The last is a point I've echoed in multiple blog posts since July last year, to the point it's damned near a refrain. The point is what the NSA has now done, e.g.

http://brane-space.blogspot.com/2014/07/is-there-no-one-prepared-to-collar-nsa.html

has veered into totally Un-American ways, more emblematic of what the Gestapo used during the brief reign of the Third Reich. The American way, by contrast, respects the rights of citizens enshrined in the founding document - the Constitution and specifically, the Bill of Rights.  It doesn't "go rogue" because technology allows facile snatching of data and personal info. Oh, and it doesn't go ape shit nuts and hyper-fascist because a true patriot called the misbegotten methods used out via file release to selected media.

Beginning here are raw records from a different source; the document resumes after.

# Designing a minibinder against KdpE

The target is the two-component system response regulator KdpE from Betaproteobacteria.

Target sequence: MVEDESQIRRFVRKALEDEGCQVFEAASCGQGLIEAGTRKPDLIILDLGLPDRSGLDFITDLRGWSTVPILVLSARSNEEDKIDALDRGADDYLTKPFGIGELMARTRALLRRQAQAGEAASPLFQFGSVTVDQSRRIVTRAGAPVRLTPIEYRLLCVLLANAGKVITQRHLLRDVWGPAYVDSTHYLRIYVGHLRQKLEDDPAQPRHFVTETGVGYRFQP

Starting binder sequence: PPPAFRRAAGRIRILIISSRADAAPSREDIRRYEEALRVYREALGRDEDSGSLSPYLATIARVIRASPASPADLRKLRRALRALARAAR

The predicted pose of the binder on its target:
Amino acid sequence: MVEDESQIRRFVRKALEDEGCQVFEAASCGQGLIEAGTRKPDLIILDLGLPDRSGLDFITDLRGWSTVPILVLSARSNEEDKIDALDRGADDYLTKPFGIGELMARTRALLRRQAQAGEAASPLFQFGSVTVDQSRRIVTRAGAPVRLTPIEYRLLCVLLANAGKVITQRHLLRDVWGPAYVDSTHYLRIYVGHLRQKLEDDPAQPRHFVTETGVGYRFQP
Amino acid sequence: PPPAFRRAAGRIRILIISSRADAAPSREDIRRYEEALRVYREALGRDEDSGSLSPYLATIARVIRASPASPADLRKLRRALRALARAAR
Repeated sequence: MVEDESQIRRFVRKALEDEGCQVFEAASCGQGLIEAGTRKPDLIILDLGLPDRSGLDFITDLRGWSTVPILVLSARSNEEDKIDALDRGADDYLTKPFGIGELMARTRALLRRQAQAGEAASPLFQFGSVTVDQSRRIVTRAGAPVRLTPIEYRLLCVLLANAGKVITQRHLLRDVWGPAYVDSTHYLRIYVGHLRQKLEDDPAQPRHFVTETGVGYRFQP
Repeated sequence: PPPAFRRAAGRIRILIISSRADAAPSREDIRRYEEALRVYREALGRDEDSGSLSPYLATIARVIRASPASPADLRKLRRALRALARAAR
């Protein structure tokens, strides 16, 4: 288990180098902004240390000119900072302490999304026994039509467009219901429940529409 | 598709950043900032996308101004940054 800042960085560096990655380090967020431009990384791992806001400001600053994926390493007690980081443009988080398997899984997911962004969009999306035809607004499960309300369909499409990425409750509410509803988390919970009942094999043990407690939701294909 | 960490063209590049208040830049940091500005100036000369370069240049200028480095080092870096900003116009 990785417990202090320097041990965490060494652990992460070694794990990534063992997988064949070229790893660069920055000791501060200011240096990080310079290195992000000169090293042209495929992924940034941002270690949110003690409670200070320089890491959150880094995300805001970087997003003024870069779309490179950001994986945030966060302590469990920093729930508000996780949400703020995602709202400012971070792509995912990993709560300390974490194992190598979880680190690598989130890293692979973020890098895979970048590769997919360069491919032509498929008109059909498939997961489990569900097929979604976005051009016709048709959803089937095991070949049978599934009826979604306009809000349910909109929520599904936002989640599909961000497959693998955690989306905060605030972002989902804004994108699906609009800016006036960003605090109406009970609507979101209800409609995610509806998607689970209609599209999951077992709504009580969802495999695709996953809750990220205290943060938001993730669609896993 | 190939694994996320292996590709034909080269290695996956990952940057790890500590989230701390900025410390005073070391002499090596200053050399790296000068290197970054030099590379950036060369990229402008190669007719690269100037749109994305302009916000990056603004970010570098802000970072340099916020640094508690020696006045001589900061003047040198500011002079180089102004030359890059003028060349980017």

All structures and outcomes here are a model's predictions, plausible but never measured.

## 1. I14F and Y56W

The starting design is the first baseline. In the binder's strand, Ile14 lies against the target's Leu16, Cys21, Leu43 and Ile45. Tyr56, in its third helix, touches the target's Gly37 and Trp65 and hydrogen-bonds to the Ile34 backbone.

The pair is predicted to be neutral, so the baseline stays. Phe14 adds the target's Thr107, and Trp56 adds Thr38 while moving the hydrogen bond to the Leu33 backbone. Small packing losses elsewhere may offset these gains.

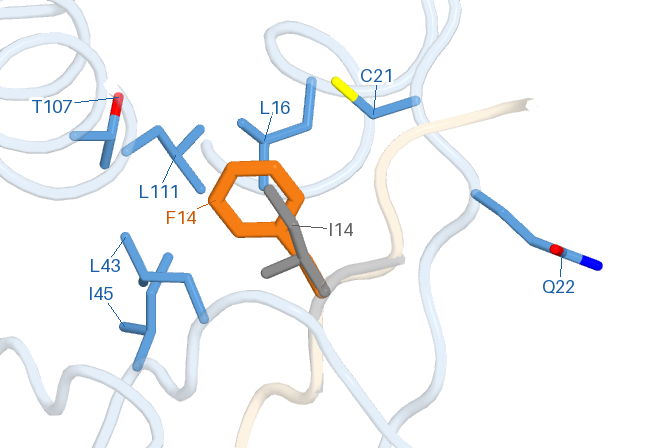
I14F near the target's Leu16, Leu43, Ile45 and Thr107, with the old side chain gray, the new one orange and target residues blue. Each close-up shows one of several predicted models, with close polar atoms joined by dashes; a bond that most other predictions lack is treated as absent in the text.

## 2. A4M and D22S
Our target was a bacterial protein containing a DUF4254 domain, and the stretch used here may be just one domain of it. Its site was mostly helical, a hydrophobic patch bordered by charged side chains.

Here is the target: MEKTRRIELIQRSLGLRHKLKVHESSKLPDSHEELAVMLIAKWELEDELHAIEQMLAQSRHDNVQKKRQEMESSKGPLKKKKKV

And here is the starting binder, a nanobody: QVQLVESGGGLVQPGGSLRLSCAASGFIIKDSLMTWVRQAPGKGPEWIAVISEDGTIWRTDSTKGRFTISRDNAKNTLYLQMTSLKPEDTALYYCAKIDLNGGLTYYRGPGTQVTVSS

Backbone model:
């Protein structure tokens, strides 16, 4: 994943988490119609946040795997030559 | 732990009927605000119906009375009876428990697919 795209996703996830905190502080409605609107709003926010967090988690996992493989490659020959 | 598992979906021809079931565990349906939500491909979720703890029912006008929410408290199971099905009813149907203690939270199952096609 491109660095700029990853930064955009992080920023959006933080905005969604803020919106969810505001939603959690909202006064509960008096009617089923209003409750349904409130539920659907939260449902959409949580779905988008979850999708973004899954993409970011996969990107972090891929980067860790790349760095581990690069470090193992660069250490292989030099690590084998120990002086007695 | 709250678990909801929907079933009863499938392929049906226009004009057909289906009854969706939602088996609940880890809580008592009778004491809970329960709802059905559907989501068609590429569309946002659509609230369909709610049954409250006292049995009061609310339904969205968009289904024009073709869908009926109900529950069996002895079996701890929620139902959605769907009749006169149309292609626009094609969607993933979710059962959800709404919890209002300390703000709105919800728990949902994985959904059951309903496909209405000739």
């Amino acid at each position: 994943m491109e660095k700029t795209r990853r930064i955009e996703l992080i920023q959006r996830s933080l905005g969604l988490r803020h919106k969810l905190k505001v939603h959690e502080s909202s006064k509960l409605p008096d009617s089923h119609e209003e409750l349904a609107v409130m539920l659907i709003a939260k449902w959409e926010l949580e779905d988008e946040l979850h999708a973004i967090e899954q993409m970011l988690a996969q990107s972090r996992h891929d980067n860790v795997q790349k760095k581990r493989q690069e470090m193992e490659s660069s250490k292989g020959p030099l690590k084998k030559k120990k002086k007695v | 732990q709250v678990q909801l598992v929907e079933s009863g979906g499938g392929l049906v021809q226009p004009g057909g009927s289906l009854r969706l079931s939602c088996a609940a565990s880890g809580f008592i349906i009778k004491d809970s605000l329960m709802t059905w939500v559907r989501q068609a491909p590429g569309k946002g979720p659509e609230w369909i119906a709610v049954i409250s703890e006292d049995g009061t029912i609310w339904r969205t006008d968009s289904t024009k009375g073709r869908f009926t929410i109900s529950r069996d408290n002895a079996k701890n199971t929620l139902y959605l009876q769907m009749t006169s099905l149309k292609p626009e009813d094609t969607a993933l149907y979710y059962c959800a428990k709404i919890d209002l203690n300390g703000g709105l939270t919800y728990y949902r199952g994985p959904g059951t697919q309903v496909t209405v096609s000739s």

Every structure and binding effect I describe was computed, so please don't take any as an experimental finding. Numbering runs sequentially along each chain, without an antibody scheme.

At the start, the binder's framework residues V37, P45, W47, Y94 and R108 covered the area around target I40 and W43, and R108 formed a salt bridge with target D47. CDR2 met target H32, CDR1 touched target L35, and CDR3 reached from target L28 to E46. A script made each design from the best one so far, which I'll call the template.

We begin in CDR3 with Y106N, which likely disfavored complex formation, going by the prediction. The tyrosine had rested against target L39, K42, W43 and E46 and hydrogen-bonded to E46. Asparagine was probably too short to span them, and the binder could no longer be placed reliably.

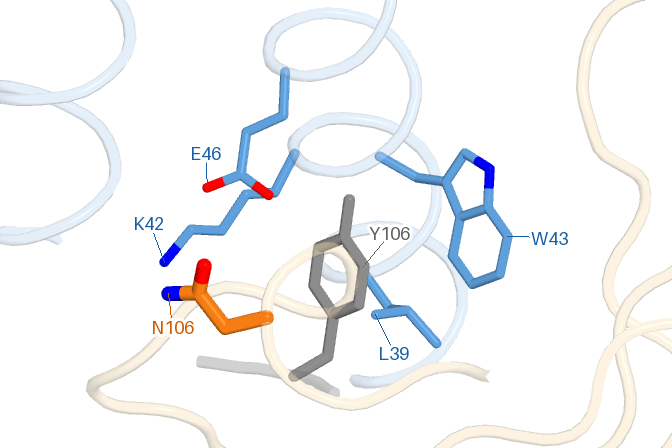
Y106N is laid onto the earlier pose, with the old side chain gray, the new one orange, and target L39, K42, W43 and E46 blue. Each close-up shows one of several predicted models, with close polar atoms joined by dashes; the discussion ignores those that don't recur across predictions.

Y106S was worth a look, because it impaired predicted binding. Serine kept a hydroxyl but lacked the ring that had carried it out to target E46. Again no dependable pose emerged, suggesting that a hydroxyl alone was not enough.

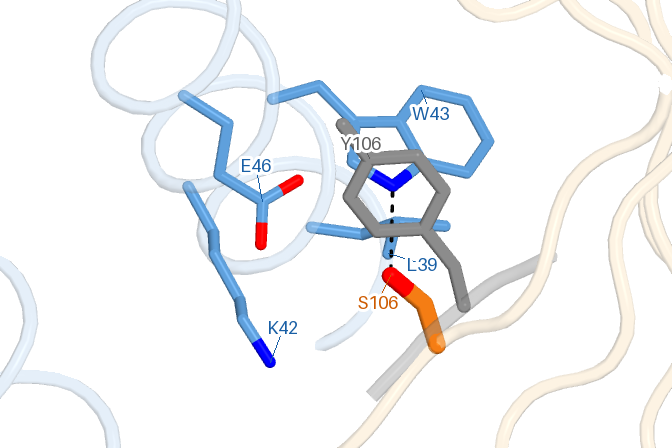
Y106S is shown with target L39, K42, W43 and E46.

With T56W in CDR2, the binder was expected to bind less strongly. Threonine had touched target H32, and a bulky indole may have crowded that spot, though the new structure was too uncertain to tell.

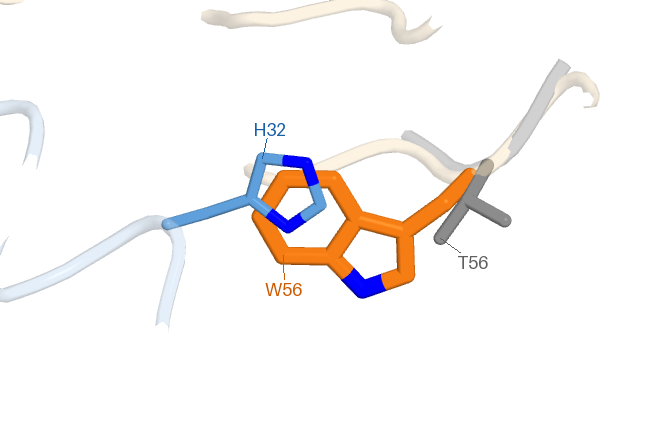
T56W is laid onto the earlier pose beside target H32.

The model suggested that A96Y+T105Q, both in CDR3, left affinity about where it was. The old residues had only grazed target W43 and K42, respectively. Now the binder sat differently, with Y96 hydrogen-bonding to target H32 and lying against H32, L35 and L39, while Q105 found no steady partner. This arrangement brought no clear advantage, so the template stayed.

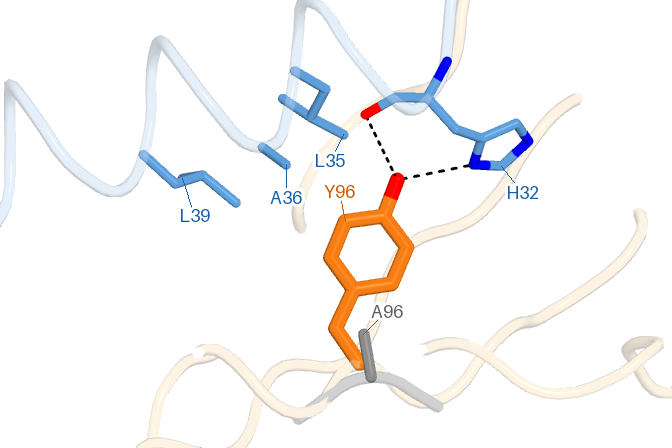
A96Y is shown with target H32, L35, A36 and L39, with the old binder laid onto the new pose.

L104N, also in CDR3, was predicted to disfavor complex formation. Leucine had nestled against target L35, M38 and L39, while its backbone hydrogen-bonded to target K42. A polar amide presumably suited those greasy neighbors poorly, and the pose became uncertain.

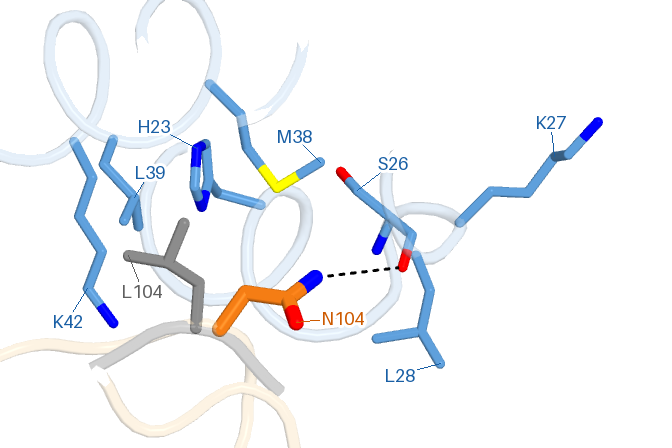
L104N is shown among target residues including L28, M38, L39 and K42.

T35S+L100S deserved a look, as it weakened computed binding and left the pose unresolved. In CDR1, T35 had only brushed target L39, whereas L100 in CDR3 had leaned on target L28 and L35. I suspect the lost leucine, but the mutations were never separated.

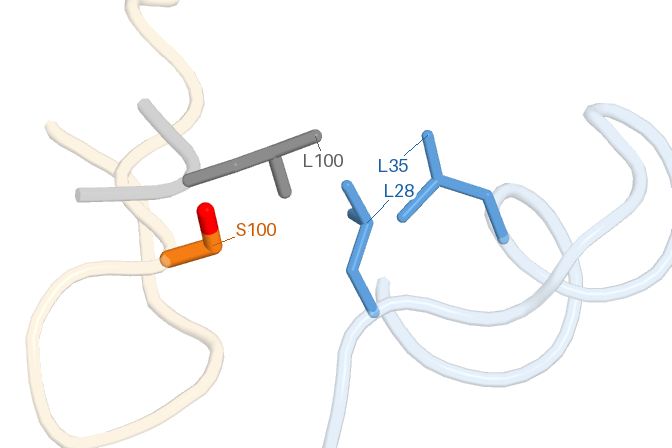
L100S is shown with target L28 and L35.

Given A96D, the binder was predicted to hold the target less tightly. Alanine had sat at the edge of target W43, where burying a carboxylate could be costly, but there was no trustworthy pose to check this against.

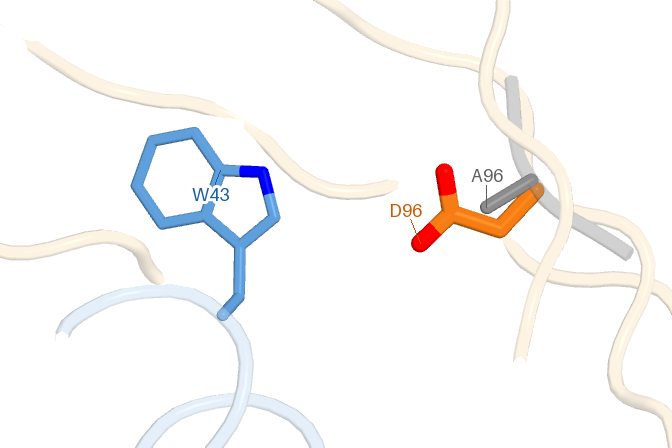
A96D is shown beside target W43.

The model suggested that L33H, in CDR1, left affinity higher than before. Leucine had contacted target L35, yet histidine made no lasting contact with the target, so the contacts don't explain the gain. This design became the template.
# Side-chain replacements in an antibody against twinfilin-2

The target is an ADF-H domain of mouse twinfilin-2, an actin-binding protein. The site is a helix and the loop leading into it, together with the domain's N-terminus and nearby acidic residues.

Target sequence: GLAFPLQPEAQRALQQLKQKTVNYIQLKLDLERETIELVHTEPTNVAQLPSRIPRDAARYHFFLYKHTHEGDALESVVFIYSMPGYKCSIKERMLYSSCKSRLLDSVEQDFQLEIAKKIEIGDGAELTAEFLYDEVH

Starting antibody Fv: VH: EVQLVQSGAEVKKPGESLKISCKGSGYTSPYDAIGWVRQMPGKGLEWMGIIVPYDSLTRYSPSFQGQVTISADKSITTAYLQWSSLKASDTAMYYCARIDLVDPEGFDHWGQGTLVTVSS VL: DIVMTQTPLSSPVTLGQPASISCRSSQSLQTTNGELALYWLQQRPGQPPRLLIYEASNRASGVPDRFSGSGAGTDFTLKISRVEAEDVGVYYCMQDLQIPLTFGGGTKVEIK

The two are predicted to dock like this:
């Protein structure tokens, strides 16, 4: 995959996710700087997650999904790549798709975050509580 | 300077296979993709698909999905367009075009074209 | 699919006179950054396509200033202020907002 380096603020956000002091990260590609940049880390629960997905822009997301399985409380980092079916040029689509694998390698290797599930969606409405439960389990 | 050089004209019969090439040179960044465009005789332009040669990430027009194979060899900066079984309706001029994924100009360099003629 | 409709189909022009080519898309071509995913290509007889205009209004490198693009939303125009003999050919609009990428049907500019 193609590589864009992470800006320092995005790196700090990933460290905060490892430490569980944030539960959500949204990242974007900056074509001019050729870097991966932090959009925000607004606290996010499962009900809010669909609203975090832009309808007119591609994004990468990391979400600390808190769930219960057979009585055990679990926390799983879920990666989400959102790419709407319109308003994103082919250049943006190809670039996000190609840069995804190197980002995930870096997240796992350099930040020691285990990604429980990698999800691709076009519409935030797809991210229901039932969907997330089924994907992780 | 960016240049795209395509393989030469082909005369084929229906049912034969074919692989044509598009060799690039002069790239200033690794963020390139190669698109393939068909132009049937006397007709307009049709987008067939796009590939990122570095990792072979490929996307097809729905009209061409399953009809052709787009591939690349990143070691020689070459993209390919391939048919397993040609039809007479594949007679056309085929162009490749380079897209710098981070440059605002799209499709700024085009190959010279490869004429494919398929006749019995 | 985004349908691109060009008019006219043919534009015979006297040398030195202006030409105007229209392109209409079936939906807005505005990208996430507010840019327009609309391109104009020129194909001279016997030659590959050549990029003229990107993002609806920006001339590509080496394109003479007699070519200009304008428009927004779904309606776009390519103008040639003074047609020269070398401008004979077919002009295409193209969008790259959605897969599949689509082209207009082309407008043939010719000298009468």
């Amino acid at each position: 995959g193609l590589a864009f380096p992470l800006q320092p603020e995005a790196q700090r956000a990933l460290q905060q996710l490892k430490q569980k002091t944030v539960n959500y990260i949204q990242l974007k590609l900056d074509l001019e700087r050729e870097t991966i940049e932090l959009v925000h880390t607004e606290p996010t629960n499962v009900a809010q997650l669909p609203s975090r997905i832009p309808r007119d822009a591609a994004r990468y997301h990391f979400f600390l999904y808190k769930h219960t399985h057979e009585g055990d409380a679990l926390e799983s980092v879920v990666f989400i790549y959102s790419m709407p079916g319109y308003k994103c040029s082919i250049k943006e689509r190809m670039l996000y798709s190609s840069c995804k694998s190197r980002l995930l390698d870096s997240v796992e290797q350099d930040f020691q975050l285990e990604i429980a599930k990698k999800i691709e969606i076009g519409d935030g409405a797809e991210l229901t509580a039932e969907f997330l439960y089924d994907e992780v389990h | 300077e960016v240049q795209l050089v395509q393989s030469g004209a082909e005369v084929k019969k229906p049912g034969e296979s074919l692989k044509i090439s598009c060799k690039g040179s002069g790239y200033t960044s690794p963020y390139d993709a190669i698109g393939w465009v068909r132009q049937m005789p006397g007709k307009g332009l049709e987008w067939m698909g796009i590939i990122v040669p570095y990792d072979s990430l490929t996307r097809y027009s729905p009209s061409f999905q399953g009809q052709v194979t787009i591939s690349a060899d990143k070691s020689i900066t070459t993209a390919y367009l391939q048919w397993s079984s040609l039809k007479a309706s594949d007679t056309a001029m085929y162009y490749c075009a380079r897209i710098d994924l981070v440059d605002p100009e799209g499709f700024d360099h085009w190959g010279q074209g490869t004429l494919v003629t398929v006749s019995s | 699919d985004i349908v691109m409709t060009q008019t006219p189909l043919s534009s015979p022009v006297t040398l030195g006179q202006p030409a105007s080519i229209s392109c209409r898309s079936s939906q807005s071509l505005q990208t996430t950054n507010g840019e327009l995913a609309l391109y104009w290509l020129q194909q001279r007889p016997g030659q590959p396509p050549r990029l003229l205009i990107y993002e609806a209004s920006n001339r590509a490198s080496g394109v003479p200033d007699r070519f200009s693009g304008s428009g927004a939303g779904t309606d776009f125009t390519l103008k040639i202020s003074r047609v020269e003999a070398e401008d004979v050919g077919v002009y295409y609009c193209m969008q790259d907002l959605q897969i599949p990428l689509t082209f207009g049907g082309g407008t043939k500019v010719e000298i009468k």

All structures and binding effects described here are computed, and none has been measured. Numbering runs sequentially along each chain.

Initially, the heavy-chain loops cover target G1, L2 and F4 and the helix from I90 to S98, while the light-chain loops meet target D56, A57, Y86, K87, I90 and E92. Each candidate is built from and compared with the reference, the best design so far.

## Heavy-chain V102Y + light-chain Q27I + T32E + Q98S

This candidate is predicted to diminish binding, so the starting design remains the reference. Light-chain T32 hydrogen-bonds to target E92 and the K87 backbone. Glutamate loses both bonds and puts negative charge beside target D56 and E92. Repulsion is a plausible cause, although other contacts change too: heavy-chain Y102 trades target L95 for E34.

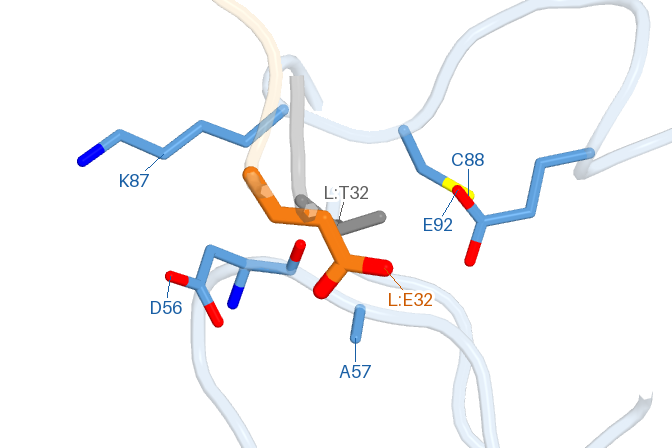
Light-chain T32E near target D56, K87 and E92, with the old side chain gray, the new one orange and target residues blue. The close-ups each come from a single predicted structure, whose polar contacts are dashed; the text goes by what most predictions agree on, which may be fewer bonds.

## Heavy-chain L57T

Devlin's most telling statement echoes those I have also repeatedly made, in regard to the extend to which freedom should be compromised for a temporary security:

"Personally, I would not trade freedom in order to prevent terrorist attacks, even if they were more frequent than the current de facto frequency of every ten years or so. If you do that, the terrorists have won."

Indeed, because the 'bad guys' have manipulated the so-called "protectors" to do to us what they could not: gut our civil liberties and make a mockery of American freedom and rights aspirations. This is exactly why the contest between security and liberty must err on the side of the latter, no matter what. NO matter if ISIS poses a big threat to us, or al Qaeda in Yemen comes back strong, or Iran gets a new bomb...or whatever. All of those threats are insignificant to the preservation of American founding principles.

Once we allow the spooks to gut everything, snatch everything they want with bogus warrants under a bogus FISA law,  we will cease to be the nation founded on the Constitution and the one my ancestor Conrad Brumbaugh fought for. We become instead a fascist mutation.

Devlin leaves his most stinging remark for last:

"As things currently stand, I would not collaborate further with any of the U.S. intelligence services. They have betrayed all of us who were glad to do what we could for the benefit of the free world and have used our work to trample over the Fourth Amendment, to do immense harm to U.S. economic competitiveness, to weaken the Internet on which modern society depends, and to expose us to increased danger from our enemies.

I urge all my fellow citizens to make a similar stand."

 Alas, his final statement requires we stand up as truly free citizens, and reject the 'security blankets' offered us by the security state. "Live free or die" - the motto of one of our states (I believe New Hampshire) - should be our personal motto too!